Exercise objective
Whenever a line of the records below contains the word "across", copy that line.

[Records from a collection]
======
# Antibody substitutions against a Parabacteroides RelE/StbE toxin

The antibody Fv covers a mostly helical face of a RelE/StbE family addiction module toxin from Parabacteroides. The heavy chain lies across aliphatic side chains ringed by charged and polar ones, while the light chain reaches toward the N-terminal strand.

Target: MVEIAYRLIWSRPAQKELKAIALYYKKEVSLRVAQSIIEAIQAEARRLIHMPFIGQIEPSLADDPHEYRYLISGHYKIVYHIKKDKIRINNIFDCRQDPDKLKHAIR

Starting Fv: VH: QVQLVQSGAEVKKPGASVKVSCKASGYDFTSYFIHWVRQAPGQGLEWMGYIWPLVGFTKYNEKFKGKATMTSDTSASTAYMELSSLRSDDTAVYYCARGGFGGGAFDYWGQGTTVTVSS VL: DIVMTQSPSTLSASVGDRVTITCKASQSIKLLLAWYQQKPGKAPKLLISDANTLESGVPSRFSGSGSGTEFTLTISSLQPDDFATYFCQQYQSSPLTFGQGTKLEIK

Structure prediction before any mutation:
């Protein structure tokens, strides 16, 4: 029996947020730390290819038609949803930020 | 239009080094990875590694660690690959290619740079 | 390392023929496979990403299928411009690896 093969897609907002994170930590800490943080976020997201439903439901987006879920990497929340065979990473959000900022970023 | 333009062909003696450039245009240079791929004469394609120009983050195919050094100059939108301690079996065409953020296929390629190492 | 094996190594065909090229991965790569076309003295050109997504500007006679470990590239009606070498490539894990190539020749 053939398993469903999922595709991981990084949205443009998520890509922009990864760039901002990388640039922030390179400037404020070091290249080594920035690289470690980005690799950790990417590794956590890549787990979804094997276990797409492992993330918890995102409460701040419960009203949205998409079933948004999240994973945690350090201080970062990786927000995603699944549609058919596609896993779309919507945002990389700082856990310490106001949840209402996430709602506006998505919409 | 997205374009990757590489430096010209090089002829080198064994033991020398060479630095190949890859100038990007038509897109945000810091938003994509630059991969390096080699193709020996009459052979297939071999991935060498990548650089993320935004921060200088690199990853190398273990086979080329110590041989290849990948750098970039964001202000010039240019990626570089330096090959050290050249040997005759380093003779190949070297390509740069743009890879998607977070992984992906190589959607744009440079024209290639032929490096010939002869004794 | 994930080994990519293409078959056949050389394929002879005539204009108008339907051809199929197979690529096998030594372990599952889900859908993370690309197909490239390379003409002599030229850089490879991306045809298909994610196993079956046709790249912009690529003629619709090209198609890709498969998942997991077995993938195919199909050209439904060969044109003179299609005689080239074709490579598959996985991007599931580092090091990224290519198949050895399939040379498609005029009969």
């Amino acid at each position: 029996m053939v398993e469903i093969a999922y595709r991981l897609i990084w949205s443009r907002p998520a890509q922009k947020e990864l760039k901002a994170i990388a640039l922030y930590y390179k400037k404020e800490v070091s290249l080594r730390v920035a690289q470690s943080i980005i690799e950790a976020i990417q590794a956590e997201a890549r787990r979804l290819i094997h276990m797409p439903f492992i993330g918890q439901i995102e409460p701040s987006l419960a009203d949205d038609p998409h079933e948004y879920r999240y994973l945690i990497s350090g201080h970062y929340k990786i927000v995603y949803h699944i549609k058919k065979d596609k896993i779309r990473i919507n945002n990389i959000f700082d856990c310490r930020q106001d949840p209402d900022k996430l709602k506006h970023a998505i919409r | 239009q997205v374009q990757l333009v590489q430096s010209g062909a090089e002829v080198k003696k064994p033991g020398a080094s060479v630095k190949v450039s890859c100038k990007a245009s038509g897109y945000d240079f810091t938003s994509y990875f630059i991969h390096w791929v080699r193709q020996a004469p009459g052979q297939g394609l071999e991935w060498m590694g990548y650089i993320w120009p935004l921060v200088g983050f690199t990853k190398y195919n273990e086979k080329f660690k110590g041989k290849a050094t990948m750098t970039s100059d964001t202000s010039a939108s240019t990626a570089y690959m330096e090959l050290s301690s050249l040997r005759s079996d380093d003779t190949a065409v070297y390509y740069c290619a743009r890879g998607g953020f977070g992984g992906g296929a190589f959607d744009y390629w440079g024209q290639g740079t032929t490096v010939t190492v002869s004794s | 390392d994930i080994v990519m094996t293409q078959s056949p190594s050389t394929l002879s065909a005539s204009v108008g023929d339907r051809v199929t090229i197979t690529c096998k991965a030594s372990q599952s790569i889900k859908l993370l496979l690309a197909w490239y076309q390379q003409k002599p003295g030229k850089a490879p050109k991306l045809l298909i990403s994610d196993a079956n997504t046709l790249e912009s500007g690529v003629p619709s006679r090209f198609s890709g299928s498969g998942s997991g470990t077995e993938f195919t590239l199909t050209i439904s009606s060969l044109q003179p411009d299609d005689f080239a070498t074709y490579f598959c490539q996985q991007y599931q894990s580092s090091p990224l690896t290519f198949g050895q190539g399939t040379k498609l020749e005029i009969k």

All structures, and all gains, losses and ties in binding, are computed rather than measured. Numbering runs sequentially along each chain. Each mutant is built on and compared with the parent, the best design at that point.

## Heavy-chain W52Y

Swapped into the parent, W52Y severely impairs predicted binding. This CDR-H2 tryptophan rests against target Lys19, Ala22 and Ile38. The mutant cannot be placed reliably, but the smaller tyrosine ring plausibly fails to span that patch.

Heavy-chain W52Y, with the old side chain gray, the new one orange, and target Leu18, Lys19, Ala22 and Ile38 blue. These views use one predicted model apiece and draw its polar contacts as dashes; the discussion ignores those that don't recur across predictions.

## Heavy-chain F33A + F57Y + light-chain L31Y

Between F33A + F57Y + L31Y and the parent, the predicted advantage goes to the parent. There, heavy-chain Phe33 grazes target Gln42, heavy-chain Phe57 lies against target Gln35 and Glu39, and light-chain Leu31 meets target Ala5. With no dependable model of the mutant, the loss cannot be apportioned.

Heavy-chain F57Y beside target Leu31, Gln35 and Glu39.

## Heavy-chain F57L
======
Result
The antibody Fv covers a mostly helical face of a RelE/StbE family addiction module toxin from Parabacteroides. The heavy chain lies across aliphatic side chains ringed by charged and polar ones, while the light chain reaches toward the N-terminal strand.
Heavy-chain W52Y, with the old side chain gray, the new one orange, and target Leu18, Lys19, Ala22 and Ile38 blue. These views use one predicted model apiece and draw its polar contacts as dashes; the discussion ignores those that don't recur across predictions.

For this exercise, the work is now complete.